Researchers have called for urgent studies into the long-term safety of newer antiepileptic drugs after discovering that the number given to children has increased significantly over recent years, reports the June issue of British Journal of Clinical Pharmacology.
When the UK team studied antiepileptic drugs (AEDs) given to nearly 8,000 children over a 13-year period, they discovered that overall prescribing had risen by 19 per cent and there had been a five-fold increase in prescribing of newer AEDs.
The results follow a report by the European Medicines Agency (EMEA) which called for greater research into paediatric drugs for epilepsy.
“EMEA recommended further research into 21 antiepileptic drugs for children but didn’t indicate which ones should be prioritised” explains Professor Ian Wong from the Centre for Paediatric Pharmacy Research, a collaborative project run by the School of Pharmacy at the University of London, the UCL Institute of Child Health and Great Ormond Street Hospital.
“Our research has narrowed that list down to three drugs that have seen a massive rise in UK prescribing since 1993 – lamotrigine, topiramate and levetiracetam. The uptake of these drugs has been rapid, yet their long-term safety has not been established and further research must now be seen as a priority.”
Worldwide concern has been expressed about the need to reform regulations and develop better research structures for paediatric medicines, says Professor Wong, who is also a member of TEDDY - the Task-force of European Drug Development for the Young.
“The American Food and Drug Administration and the National Institutes of Health have been leading the process for paediatric drug reform over the last ten years. And the European Union has proposed the “Better Medicines for Children” regulation and devised a research strategy to improve paediatric medicines research in the hope of increasing the availability of licensed medicines for children” he says.
Concerns over paediatric AEDs have risen in recent years after prescribing restrictions were issued on vigabatrin in the late 1990s following reports that one-third of users suffered from visual field defects, ranging from asymptomatic to severe and potentially disabling.
In 2004, the National Institute for Health and Clinical Excellence – the UK Government’s advisory body on therapeutic interventions – stated that vigabatrin should only be prescribed in cases of West’s Syndrome (infantile spasms) and then only by an epilepsy specialist, a neurologist or a paediatric neurologist.
Professor Wong and his research colleagues studied 7,721 patients from birth to 18, using data from the UK General Practice Research Database, analysing the results by age and the AED prescribed.
Their findings included:
- More than a quarter of a million prescriptions (257,663) were issued for AEDs during the study period.
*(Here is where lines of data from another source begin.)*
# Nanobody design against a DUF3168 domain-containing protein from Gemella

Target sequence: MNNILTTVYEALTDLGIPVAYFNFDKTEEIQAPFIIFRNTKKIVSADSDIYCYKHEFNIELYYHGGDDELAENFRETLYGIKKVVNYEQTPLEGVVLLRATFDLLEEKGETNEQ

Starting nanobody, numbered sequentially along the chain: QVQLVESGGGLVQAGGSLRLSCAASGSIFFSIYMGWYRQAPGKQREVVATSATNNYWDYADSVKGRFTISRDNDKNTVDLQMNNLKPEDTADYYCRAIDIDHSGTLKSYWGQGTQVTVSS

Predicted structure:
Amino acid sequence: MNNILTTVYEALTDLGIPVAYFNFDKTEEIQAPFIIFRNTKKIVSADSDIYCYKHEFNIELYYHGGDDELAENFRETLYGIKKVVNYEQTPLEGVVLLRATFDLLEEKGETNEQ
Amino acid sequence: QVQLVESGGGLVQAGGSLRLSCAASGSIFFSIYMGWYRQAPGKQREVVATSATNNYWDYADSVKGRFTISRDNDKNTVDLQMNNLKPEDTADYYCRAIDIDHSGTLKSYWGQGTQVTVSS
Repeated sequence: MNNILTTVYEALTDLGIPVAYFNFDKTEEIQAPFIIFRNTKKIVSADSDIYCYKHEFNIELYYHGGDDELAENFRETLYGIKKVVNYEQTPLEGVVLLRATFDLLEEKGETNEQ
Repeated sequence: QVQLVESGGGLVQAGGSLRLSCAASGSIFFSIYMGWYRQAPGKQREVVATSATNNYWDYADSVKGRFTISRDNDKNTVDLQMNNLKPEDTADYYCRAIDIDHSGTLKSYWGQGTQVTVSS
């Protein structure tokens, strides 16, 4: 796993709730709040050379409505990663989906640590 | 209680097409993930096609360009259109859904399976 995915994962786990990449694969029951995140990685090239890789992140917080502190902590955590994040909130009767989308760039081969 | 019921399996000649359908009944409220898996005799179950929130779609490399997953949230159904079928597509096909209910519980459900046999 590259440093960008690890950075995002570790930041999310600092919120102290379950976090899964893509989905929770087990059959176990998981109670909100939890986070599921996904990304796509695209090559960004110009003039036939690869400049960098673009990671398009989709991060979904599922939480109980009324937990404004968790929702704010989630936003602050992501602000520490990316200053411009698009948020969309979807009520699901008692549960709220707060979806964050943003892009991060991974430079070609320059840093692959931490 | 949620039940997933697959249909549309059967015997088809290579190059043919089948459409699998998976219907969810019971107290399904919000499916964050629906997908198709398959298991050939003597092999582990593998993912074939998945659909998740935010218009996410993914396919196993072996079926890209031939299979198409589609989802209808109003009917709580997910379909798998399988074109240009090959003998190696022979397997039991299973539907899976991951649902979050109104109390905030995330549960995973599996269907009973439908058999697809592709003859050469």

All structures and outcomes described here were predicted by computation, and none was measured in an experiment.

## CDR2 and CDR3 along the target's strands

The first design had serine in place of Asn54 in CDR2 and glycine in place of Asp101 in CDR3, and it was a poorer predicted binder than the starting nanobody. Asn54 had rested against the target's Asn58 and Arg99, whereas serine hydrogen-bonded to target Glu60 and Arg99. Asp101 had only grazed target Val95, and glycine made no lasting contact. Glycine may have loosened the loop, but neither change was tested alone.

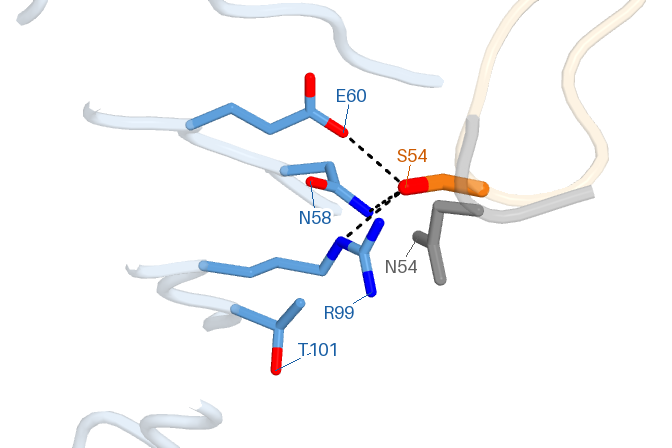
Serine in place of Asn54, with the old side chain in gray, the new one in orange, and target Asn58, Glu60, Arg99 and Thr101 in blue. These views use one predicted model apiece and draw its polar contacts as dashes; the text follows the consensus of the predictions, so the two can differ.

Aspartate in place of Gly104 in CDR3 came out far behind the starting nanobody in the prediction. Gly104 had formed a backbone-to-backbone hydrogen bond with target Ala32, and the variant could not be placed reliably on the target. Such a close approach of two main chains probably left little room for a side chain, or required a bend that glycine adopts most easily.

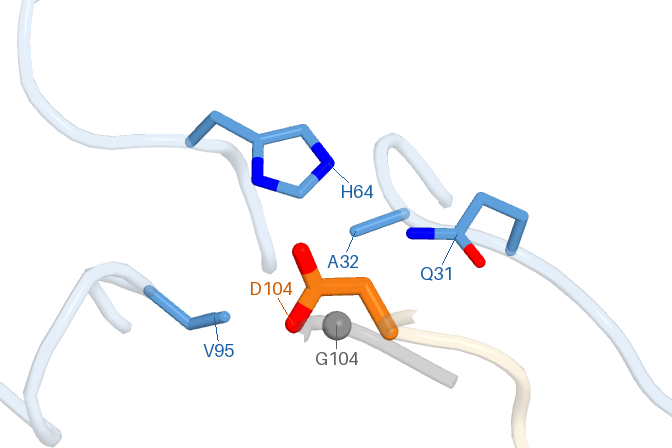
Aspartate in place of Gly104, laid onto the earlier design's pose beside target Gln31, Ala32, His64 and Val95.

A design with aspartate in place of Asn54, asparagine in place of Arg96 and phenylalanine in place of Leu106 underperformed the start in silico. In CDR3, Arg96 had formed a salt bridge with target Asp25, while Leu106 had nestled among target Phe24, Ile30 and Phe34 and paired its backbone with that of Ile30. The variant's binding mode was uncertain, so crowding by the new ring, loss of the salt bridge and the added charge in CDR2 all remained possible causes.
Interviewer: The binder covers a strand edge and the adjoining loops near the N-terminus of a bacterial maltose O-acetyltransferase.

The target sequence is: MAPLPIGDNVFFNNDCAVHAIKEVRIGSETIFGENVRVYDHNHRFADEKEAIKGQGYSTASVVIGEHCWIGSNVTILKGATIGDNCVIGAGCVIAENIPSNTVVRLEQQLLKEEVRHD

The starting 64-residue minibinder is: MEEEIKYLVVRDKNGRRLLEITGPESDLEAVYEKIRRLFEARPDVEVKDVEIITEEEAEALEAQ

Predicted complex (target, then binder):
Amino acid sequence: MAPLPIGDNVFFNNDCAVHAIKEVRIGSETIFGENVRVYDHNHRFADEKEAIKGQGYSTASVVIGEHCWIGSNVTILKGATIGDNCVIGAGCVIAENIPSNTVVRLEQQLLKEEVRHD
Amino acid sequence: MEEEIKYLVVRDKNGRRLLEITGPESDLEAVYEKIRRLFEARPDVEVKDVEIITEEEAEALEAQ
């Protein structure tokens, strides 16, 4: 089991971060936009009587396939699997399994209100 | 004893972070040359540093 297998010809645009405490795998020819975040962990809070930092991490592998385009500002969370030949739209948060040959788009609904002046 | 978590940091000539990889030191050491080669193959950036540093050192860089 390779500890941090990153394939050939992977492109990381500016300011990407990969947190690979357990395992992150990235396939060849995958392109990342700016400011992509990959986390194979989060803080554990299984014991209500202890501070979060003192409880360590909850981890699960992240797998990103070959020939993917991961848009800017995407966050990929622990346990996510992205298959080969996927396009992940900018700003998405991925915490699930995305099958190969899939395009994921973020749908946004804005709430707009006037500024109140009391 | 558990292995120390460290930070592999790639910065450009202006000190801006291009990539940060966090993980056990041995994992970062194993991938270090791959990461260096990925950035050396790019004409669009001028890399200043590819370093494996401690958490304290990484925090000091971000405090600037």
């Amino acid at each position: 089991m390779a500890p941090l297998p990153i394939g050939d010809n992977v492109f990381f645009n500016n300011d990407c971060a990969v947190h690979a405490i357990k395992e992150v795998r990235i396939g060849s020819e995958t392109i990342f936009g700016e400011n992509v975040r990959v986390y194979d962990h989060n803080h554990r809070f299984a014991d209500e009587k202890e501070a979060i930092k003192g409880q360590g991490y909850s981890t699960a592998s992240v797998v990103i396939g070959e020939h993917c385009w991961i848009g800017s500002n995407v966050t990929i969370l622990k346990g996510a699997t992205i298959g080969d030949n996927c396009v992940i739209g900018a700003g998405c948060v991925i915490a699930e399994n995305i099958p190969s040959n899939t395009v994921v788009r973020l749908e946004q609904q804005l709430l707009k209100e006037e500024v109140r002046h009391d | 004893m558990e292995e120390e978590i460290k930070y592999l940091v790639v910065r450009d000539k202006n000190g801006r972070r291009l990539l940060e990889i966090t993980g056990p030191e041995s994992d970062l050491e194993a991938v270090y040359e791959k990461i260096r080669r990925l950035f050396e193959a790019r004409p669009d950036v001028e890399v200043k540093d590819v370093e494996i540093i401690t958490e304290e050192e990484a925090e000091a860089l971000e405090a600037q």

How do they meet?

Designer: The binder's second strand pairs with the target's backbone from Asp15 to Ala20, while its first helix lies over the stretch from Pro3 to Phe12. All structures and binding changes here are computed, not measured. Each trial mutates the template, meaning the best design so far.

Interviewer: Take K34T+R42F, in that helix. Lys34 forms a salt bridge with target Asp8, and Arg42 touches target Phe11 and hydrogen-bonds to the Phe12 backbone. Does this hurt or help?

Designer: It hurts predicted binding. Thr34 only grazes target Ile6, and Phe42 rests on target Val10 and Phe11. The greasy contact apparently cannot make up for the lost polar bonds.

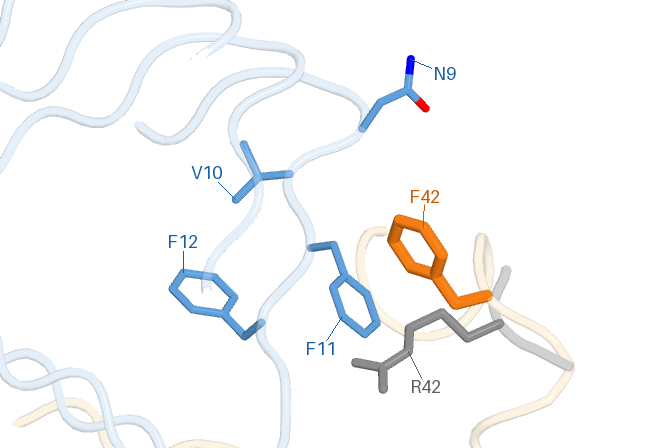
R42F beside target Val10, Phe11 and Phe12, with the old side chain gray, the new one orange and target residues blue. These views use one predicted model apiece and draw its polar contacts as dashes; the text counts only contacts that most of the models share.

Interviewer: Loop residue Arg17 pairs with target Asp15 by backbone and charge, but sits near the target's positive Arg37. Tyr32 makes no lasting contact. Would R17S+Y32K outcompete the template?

Of these, 69 per cent were for conventional AEDs and 31 per cent were for newer AEDs.
- The most commonly prescribed newer AED was lamotrigine, which accounted for 20 per cent of all prescriptions and 65 per cent of newer AED prescriptions.
- Valproate was the most commonly prescribed conventional AED, accounting for 36 per cent of all prescriptions and 52 per cent of conventional AED prescriptions.
- 54 per cent of children receiving prescriptions were male and prescribing for new patients was highest in the two to 11 age group (45 per cent) and the 12 to 18 age group (39 per cent). 16 per cent of prescriptions were for children under two years of age.
- 70 per cent of children were receiving just one AED, which is consistent with adult research, which suggests that 60 to 70 per cent of patients have their epilepsy controlled by one AED.
“To our knowledge this is the first large paediatric study to compare newer and conventional AED prescribing in the UK” says Professor Wong, who – as a result of the study - has been awarded a research contract by the Medicine and Healthcare products Regulatory Agency to assess deaths among children and adolescents using antiepileptic drugs.
“Our research found that paediatric prescribing of antiepileptic drugs showed a significant increase over the study period and that newer AEDs are increasingly being prescribed in preference to more tried and tested conventional drugs.
“Newer AEDs have proved popular, mainly because they are less likely to react with other prescribed drugs.
“However, these newer AEDs are subject to fewer licensing restrictions because there is more evidence about their benefits, gathered from controlled trials, than their more traditional counterparts. As new safety data emerges, restrictions in prescribing may be implemented.”
“Many drugs are not tested on children before they are licensed because of the difficulties of including children in clinical trials” adds Dr Jeffrey Aronson, Editor-in-Chief of the Journal and Reader in Clinical Pharmacology at Oxford University.
“This means that clinicians often have to rely on their experience and scale down adult drugs for paediatric use, which is widely regarded as most unsatisfactory.
“The research by Wong and colleagues highlights this important problem, by providing us with an excellent picture of prescribing trends for children with epilepsy. We hope that this important piece of research will help to inform research priorities for the newer AEDs.
“It also raises concerns about the rapid increase in prescribing drugs whose safety has not been established for paediatric use, which is an issue that the Journal has often dealt with and will continue to cover.”
The authors have stressed that it is important that parents continue to give their children medicines that have been prescribed for them, but to make their family doctor or consultant aware of any adverse effects or problems their child experiences.